Admin I Sunday, Sept. 08, 2024
WOLFSBURG – The chief executive of Germany’s Volkswagen Group has described the situation at the company’s core VW brand as “alarming,” days after plans for spending cuts and potential plant closures in its home market caused outrage among employees.
Writing in the Sunday edition of the Bild newspaper, Oliver Blume said radical changes were needed to ensure the survival of the carmaker.
Fewer vehicles are being purchased in Europe, Blume said, while new competitors from Asia are entering the market.
“The pie has gotten smaller and we have more guests at the table,” he added.

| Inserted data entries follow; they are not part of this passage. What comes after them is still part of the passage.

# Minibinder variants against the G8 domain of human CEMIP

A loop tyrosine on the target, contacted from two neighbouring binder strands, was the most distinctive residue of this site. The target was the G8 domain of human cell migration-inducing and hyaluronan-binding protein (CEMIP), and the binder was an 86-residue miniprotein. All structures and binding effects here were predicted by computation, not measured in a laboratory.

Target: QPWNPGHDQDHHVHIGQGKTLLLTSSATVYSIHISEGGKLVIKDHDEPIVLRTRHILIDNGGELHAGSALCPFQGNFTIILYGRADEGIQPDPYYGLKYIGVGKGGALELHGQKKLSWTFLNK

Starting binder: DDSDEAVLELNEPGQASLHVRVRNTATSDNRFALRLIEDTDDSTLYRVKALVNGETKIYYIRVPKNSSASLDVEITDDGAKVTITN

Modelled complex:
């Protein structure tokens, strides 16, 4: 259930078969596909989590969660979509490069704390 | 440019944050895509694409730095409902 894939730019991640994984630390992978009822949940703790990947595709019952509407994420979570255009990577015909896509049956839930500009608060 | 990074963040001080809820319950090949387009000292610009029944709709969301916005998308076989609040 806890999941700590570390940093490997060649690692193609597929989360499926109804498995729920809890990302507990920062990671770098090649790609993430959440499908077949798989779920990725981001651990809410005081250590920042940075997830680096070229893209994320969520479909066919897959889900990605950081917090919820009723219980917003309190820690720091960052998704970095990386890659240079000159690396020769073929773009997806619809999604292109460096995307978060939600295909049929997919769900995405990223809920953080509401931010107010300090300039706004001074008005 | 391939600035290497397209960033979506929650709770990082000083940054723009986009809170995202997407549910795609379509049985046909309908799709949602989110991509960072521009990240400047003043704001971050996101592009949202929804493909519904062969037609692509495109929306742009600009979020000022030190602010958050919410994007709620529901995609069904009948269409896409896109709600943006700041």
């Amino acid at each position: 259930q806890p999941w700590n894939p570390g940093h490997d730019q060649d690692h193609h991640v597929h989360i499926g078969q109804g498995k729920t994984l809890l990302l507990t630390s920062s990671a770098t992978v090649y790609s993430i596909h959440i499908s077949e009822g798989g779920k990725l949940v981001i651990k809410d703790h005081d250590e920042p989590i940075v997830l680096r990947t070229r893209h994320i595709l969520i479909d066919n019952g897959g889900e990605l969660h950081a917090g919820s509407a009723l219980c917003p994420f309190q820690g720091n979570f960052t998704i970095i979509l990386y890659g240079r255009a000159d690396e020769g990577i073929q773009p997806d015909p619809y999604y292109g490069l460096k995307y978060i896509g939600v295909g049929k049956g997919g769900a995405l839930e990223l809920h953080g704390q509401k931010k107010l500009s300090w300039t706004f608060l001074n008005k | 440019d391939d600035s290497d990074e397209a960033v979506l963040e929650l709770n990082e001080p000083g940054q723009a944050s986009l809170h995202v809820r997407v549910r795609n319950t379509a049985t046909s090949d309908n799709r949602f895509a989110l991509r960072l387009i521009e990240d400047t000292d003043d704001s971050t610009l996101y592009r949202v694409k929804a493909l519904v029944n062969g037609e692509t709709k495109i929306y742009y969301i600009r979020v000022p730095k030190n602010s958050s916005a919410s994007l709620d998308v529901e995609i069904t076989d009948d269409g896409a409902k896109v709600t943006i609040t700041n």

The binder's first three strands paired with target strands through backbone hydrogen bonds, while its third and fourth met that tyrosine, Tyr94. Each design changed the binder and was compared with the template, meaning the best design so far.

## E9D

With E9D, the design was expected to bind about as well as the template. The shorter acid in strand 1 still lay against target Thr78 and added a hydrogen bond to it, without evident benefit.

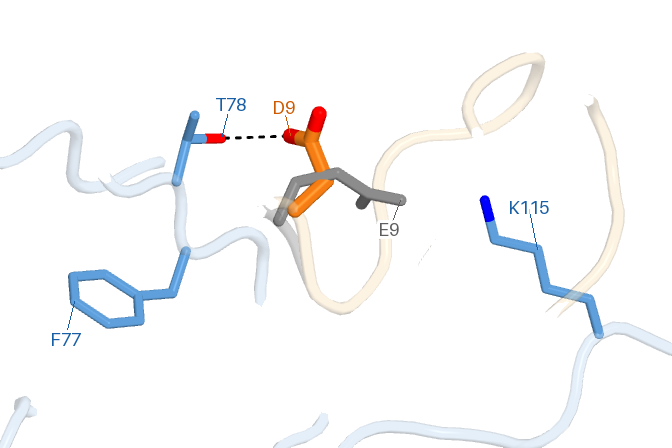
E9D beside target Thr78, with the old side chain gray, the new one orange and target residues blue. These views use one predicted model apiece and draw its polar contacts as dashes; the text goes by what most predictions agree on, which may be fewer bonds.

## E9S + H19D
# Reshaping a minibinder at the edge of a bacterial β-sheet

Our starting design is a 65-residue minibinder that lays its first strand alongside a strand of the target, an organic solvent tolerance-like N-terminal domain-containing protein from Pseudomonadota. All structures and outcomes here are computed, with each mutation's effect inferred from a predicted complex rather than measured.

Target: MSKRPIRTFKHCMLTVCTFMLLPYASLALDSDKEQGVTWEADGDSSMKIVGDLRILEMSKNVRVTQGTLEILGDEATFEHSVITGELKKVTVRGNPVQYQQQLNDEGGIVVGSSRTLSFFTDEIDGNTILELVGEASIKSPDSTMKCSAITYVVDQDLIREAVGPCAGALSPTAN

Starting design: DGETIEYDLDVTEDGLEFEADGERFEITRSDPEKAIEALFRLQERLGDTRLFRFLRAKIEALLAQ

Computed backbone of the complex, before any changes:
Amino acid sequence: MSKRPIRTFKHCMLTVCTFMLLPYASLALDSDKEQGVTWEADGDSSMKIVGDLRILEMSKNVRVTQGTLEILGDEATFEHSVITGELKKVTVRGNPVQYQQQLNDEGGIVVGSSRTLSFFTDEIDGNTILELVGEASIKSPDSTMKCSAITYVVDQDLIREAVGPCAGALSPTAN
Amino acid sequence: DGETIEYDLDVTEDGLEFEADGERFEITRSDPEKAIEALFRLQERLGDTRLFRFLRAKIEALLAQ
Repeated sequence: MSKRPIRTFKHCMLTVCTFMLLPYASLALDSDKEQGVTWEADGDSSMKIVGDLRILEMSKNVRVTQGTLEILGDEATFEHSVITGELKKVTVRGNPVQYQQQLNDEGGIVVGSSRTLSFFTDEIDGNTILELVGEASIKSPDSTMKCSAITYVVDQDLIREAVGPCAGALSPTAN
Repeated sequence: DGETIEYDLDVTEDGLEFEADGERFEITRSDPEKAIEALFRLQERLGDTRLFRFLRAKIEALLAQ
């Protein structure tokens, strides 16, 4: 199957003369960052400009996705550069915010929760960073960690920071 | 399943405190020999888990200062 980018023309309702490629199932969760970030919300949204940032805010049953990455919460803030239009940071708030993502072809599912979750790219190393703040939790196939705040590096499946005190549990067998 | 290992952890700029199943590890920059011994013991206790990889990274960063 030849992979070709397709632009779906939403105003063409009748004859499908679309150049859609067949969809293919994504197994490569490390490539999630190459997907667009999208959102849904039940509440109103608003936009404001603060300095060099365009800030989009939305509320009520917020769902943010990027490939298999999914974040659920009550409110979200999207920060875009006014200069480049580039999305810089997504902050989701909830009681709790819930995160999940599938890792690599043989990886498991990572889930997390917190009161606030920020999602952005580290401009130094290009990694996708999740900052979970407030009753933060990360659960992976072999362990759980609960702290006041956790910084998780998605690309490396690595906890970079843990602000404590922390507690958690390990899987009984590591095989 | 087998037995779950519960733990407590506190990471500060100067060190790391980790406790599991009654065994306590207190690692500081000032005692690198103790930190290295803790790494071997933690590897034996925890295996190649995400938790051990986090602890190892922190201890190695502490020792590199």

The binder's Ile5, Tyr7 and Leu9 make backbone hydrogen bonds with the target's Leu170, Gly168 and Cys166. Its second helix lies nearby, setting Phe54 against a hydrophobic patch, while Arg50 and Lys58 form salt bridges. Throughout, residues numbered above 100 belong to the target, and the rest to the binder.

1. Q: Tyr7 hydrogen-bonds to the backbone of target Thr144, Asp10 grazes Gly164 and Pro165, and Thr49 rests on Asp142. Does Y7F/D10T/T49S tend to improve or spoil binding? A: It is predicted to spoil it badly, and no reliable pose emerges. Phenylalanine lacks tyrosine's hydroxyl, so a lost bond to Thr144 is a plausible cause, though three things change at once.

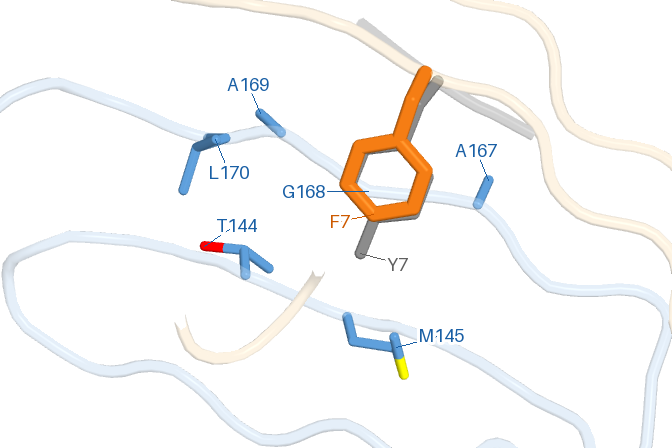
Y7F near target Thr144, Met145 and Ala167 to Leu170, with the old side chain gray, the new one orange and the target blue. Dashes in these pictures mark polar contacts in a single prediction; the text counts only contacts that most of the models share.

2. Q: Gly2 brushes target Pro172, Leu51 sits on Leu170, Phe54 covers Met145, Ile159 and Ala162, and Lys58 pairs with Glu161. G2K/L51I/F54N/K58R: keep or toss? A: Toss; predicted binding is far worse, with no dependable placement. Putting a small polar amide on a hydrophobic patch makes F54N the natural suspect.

The European auto industry is facing unprecedented challenges, Blume argued. “And the economic environment has worsened again, especially for the VW brand.”
Despite the downturn, Volkswagen will not abandon its home country, Blume promised.

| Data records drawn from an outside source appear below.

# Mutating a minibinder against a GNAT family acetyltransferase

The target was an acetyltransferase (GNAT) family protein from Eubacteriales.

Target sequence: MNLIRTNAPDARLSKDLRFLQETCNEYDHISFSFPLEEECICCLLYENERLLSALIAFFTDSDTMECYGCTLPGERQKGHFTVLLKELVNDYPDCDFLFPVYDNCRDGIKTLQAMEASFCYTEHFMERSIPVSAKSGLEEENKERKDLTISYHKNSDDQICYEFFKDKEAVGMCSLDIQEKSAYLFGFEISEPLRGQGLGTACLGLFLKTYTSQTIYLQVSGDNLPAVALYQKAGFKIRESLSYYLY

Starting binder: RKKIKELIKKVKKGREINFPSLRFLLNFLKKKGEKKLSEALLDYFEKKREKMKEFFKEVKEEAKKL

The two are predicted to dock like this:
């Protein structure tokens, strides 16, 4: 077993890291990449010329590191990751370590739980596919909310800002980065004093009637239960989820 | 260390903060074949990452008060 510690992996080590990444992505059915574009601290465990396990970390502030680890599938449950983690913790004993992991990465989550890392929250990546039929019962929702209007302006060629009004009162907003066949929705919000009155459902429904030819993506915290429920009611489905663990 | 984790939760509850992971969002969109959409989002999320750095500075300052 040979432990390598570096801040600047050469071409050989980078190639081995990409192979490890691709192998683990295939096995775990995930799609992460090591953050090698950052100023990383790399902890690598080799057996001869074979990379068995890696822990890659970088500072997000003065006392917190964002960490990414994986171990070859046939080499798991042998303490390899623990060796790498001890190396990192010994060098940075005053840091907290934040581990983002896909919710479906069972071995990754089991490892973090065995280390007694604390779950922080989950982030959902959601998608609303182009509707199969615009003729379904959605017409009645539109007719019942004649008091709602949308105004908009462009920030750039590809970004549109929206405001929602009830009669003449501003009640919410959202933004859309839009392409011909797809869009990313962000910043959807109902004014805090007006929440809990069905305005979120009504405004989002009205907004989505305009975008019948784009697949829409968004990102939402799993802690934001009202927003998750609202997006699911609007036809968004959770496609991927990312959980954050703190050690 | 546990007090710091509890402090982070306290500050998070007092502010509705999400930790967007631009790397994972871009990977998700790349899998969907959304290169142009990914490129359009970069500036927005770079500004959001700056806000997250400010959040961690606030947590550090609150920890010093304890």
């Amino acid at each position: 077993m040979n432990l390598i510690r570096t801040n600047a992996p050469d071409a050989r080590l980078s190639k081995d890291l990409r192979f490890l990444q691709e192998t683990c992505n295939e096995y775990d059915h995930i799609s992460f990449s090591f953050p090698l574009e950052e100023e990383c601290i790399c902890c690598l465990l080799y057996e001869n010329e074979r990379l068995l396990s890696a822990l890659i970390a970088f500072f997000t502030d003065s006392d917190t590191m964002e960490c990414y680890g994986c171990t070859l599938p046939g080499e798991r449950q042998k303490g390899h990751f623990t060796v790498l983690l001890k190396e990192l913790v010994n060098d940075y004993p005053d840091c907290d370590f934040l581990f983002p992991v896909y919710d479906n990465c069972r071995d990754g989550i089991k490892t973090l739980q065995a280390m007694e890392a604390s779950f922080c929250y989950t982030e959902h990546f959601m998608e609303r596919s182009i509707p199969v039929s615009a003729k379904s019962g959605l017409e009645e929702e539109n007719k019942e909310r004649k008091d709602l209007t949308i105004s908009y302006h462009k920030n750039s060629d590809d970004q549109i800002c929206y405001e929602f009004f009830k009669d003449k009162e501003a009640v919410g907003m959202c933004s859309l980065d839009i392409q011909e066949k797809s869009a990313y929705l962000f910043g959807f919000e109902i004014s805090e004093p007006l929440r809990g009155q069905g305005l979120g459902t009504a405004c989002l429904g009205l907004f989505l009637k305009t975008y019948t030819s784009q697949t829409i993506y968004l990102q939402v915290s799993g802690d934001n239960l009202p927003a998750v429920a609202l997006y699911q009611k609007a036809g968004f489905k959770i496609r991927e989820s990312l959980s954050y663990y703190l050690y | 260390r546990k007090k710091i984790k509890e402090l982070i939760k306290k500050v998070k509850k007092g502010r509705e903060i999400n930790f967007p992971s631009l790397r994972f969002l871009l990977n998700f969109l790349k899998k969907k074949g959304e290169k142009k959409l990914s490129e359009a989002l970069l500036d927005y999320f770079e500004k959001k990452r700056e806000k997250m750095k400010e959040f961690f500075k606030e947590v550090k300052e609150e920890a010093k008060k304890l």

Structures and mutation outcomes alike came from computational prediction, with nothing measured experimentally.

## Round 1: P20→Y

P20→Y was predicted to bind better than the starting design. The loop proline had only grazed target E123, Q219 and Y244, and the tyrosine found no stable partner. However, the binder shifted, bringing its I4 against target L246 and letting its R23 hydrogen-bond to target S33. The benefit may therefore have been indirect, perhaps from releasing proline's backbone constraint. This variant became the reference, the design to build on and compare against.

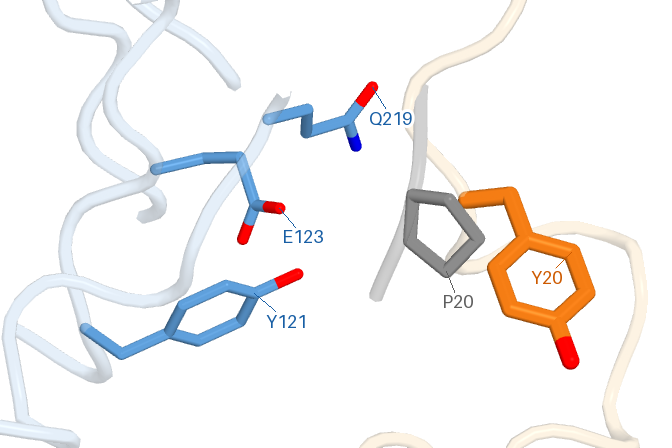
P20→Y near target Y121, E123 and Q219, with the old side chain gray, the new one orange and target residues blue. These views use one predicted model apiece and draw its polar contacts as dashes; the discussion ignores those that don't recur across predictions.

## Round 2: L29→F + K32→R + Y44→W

“We are firmly committed to Germany as a location, because Volkswagen has shaped entire generations. We have employees whose grandfathers also worked at Volkswagen. I want their grandchildren to be able to work here, too.”
Volkswagen has never closed a plant in Germany, and has not shut down a factory anywhere in the world since 1988.
However, disappointing sales have led management to consider wide-ranging reforms, to the fury of the company’s employees.
Some 25,000 workers gathered at Volkswagen’s headquarters in the northern city of Wolfsburg this week to hear management defend the planned cuts.